それも、ただ通すだけでなくグラウンダーでパスを通しているのがポイント。普通の選手なら、幅をとっている選手に対してフワッとしたロブパスで相手の頭の上を通すだろう。だが、ジョレンテは置き所や体の向きなどを駆使してグラウンダーでパスを通す。くさびでもしかりだ。

ボールの受け手からしたら、浮き球のボールよりもグラウンダーのボールの方が処理しやすいは当然のこと。ジョレンテのパスは通りやすいだけでなく、受け手の次のプレーがスムーズになりやすいという点で他の選手とは一線を画しているのだ。

 

このように非常に高いビルドアップ能力を発揮するジョレンテだが、非保持時の貢献度も高い。モウリーニョ政権時には3バックの中央を任されていた通り、迎撃性能は低くない。
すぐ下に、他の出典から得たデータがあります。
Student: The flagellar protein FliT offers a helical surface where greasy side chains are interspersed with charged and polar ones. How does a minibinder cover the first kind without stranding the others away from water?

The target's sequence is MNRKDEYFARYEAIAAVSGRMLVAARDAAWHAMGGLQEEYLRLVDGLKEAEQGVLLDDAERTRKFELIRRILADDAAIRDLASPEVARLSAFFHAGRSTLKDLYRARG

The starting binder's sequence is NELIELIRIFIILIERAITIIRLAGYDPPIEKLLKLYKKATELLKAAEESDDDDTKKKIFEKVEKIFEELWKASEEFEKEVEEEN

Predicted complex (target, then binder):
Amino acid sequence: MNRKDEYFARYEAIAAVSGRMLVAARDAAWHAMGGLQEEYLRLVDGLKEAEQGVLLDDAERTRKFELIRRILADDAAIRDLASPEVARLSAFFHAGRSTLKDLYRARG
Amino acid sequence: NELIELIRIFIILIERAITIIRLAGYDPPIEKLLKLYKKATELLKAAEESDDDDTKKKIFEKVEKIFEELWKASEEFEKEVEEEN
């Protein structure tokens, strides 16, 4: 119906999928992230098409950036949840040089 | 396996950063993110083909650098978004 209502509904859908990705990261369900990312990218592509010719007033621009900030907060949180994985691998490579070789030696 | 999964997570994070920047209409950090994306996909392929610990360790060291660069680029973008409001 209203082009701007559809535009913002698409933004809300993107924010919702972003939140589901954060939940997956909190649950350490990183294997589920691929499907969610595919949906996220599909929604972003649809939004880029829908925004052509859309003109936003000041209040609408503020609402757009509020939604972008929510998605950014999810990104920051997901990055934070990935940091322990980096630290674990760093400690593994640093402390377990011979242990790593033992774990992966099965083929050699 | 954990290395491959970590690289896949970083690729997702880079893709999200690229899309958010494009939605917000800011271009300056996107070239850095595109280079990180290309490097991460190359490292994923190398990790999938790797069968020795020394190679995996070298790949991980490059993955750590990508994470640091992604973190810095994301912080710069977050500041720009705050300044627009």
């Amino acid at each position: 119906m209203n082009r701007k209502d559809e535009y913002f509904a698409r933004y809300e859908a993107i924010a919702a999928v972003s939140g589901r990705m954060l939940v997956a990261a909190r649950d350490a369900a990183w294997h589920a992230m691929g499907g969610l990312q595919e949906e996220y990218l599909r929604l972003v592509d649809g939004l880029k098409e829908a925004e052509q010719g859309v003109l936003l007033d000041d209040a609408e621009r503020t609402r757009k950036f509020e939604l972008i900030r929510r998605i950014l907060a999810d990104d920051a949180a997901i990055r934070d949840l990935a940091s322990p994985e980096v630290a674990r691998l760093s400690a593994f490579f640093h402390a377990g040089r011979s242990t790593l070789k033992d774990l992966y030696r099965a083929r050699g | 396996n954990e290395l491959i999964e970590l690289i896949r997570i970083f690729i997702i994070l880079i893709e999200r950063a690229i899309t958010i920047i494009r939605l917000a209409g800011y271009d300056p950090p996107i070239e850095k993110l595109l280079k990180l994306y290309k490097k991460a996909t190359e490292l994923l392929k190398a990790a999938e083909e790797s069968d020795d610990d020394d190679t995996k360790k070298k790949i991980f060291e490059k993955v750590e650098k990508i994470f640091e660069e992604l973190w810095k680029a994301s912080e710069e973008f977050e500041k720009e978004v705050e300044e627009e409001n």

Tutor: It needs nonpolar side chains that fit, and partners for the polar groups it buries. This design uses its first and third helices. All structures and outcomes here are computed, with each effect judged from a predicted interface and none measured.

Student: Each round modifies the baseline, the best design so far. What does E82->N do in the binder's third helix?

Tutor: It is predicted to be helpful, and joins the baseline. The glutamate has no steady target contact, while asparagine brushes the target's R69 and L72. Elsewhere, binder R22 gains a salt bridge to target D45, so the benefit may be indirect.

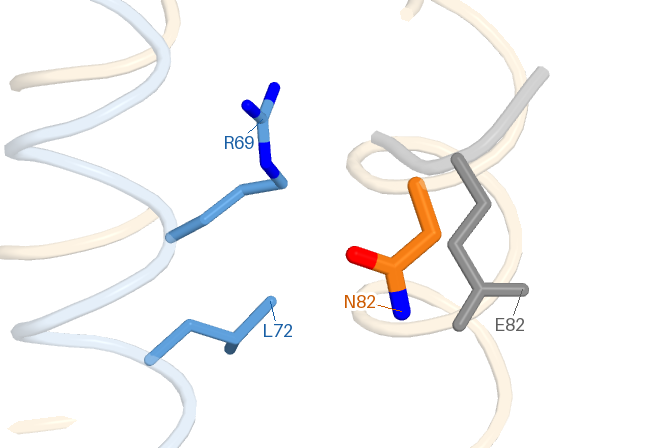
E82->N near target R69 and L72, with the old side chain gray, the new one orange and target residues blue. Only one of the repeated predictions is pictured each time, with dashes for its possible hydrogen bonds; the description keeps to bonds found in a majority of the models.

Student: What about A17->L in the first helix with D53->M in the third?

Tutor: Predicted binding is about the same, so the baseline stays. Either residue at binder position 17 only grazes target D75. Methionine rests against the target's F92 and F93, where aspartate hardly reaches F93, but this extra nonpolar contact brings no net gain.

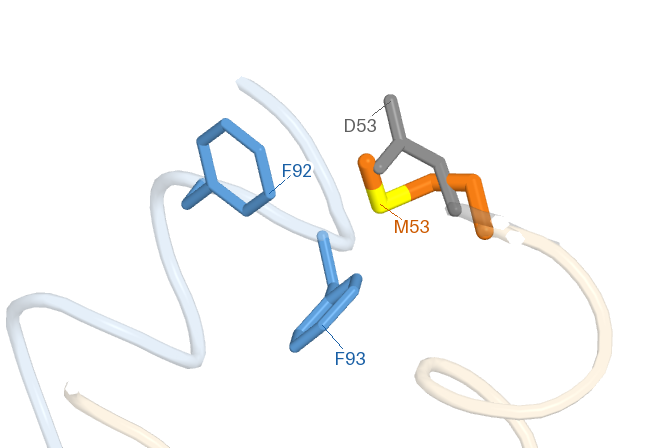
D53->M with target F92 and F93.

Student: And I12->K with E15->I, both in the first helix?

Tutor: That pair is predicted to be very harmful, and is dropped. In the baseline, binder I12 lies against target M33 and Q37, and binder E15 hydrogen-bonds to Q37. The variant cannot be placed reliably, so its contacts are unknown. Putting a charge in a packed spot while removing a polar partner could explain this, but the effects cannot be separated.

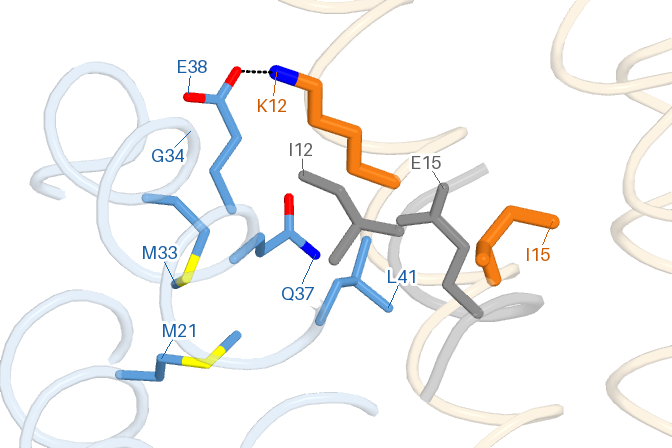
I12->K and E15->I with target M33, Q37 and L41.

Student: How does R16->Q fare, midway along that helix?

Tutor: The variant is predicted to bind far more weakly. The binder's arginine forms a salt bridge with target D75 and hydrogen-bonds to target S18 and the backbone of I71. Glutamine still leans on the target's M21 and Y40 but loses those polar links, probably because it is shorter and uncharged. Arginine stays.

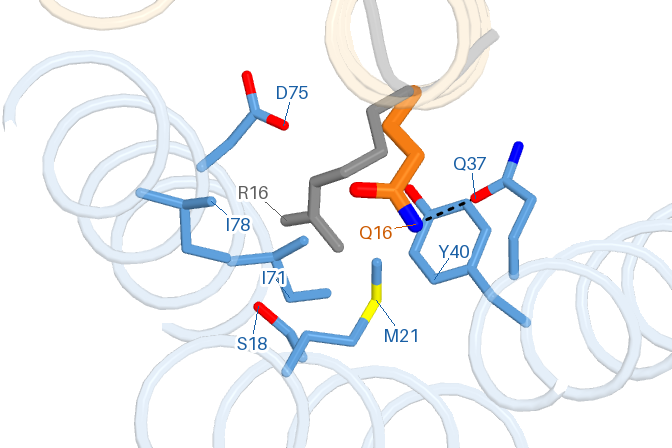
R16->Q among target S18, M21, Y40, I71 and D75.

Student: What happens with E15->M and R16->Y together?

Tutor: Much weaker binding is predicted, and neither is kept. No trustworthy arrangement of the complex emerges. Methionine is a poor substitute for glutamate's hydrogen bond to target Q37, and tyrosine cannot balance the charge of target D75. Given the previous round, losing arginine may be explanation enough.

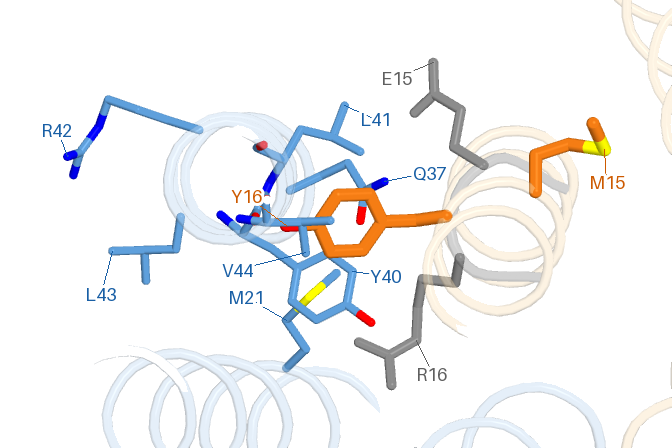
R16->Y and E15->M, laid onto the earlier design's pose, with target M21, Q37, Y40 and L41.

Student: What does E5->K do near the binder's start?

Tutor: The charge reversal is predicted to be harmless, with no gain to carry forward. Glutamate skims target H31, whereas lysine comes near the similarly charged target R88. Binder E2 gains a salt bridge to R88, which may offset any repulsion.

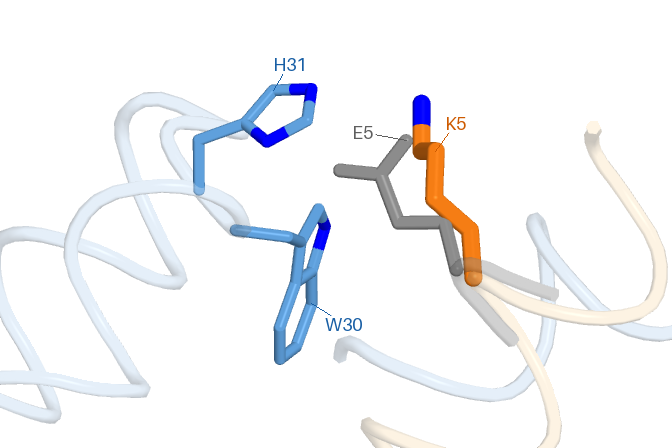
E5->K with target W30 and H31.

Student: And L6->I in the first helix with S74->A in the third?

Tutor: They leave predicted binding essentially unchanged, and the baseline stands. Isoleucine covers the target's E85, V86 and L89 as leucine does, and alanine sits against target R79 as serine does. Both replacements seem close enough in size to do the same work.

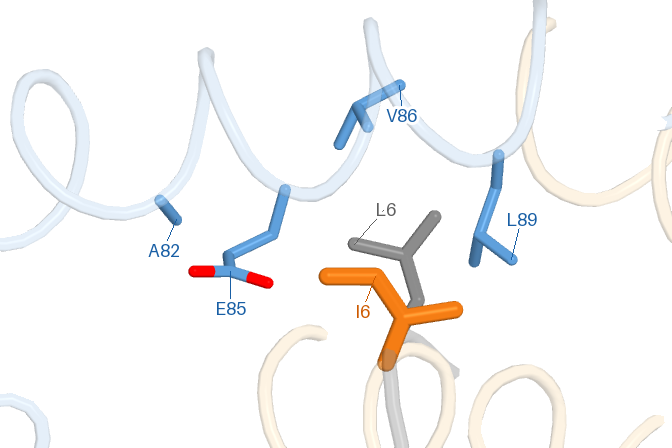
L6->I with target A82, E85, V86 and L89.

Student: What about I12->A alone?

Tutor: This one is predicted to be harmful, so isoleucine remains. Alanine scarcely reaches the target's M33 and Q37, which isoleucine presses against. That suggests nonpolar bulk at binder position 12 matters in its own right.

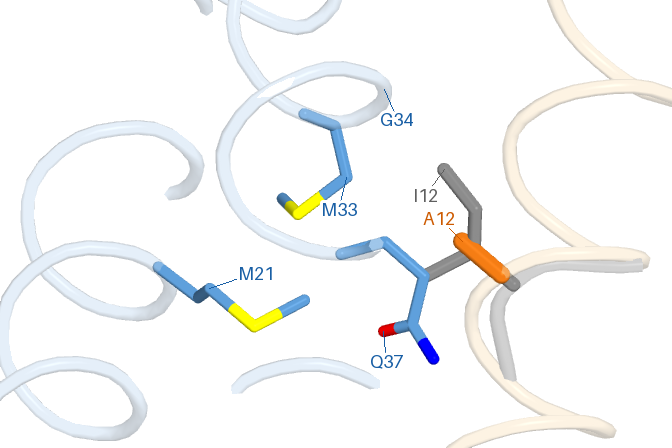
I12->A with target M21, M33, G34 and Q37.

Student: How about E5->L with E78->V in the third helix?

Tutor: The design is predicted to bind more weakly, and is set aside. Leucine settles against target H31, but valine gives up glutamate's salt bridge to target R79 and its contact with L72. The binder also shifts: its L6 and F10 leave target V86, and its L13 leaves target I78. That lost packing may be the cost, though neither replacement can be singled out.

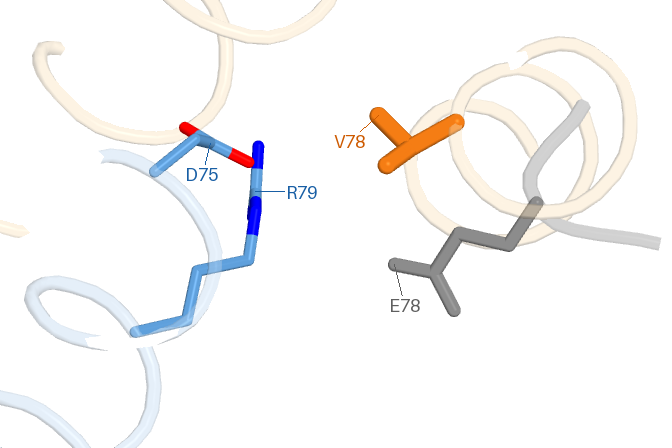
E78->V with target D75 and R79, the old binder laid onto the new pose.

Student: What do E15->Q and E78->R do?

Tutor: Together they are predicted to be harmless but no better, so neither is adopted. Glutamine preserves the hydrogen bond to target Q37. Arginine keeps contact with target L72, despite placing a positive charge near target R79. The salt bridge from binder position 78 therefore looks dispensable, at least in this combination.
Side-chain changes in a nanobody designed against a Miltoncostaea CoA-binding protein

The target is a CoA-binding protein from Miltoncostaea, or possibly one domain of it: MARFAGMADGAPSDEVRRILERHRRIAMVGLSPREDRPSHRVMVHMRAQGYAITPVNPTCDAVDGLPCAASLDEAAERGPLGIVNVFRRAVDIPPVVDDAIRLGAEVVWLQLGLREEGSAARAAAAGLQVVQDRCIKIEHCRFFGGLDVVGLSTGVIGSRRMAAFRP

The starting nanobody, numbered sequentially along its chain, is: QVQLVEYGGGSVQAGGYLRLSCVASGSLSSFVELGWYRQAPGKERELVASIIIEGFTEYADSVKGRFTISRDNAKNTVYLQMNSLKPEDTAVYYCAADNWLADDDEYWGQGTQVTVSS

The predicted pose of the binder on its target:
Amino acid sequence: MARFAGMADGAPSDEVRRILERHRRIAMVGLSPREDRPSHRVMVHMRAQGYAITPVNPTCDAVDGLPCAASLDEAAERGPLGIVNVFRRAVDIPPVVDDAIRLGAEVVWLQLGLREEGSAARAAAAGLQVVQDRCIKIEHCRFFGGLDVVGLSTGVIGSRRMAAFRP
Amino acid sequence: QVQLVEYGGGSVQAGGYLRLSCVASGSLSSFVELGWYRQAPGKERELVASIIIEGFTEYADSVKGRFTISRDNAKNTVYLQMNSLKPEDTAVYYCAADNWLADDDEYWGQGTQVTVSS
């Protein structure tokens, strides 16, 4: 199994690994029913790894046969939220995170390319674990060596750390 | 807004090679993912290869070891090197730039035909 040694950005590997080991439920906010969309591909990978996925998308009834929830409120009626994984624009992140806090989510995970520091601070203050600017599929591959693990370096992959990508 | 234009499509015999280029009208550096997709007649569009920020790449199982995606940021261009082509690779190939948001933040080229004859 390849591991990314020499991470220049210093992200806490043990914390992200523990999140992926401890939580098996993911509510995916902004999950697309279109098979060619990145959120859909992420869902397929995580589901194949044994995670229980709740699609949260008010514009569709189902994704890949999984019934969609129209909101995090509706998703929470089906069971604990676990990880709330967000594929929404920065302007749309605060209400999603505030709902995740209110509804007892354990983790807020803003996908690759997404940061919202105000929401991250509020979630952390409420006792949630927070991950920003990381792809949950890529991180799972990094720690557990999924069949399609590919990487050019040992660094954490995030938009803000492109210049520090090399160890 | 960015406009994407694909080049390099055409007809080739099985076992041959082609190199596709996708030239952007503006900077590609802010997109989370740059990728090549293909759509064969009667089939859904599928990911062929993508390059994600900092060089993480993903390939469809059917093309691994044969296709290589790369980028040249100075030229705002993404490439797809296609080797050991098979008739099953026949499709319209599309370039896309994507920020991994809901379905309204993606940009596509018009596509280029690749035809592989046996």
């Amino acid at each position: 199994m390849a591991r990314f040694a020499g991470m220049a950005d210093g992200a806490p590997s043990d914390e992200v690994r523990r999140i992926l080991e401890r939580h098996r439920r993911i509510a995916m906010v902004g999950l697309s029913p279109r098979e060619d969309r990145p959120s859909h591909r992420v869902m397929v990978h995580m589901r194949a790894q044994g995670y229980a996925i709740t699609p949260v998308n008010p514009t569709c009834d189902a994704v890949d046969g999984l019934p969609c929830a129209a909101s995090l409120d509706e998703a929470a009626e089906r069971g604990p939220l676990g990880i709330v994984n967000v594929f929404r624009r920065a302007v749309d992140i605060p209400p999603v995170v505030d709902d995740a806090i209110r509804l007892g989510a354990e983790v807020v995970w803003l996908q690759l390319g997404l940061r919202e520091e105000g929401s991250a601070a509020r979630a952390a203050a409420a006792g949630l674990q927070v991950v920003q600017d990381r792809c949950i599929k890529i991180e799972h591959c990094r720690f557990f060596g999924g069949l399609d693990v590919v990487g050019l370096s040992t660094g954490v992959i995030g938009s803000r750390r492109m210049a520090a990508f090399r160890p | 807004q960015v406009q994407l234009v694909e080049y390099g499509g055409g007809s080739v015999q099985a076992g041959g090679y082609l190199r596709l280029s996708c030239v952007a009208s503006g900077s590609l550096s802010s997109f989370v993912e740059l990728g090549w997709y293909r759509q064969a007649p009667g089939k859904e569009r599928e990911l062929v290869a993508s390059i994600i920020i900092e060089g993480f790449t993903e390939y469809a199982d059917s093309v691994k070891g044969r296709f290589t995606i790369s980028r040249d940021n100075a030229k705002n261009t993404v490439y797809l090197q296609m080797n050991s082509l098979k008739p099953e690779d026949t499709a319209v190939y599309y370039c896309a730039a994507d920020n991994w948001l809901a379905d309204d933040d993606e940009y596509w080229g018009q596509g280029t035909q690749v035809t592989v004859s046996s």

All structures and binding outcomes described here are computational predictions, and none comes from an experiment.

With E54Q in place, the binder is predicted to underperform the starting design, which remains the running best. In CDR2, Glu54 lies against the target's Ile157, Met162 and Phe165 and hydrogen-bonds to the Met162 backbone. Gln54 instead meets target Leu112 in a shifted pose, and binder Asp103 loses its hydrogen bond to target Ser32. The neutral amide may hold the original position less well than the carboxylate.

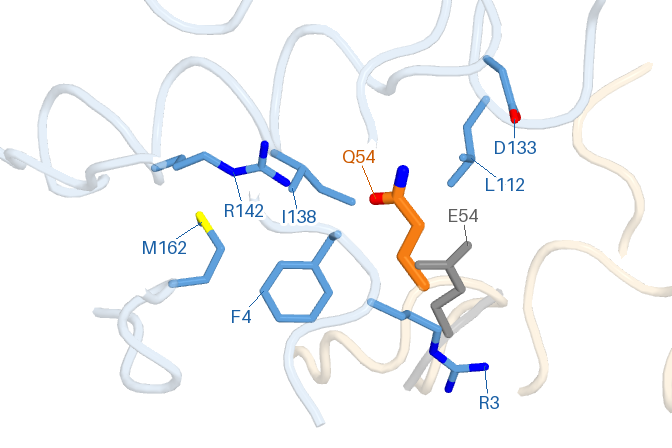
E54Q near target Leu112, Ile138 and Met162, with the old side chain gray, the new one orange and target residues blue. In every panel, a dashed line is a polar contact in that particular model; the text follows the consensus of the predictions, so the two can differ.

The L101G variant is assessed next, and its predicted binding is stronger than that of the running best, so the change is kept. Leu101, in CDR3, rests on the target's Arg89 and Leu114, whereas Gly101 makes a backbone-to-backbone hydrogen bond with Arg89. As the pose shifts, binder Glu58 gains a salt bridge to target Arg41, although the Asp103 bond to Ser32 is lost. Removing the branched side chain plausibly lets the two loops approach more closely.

線が細くスプリント能力も特段高くないが、タイミングを見計らってボールをつつく能力は高い。

また、しっかりとコースに入ってブロックする技術も高い。シュートブロック数はここまでリーグトップテンに入っている。

全体的にフィジカル能力は高くなく、スプリント勝負や空中戦は不安要素となる。だが、それを持ち前のクレバーさで埋めてプレーする、賢いCBだ。

 

今季ここまでの活躍はキャリア最高の出来と言ってよく、パリ・サンジェルマンからの関心がさかんに報道されるなど今季のローマの注目選手となっているジョレンテ。

出場試合数に関する条項を達成したことで、来夏500万€でリーズから完全移籍で獲得することが可能だ。苦しい財政事情のローマだが、この金額であれば確実にジョレンテを手に入れるはず。そこから転売して大きな利益を得ることも可能だろう。

リーグ全体で見ても屈指のレジスタCBであるジョレンテ。今季の活躍とともに、来夏の動向にも注目だ。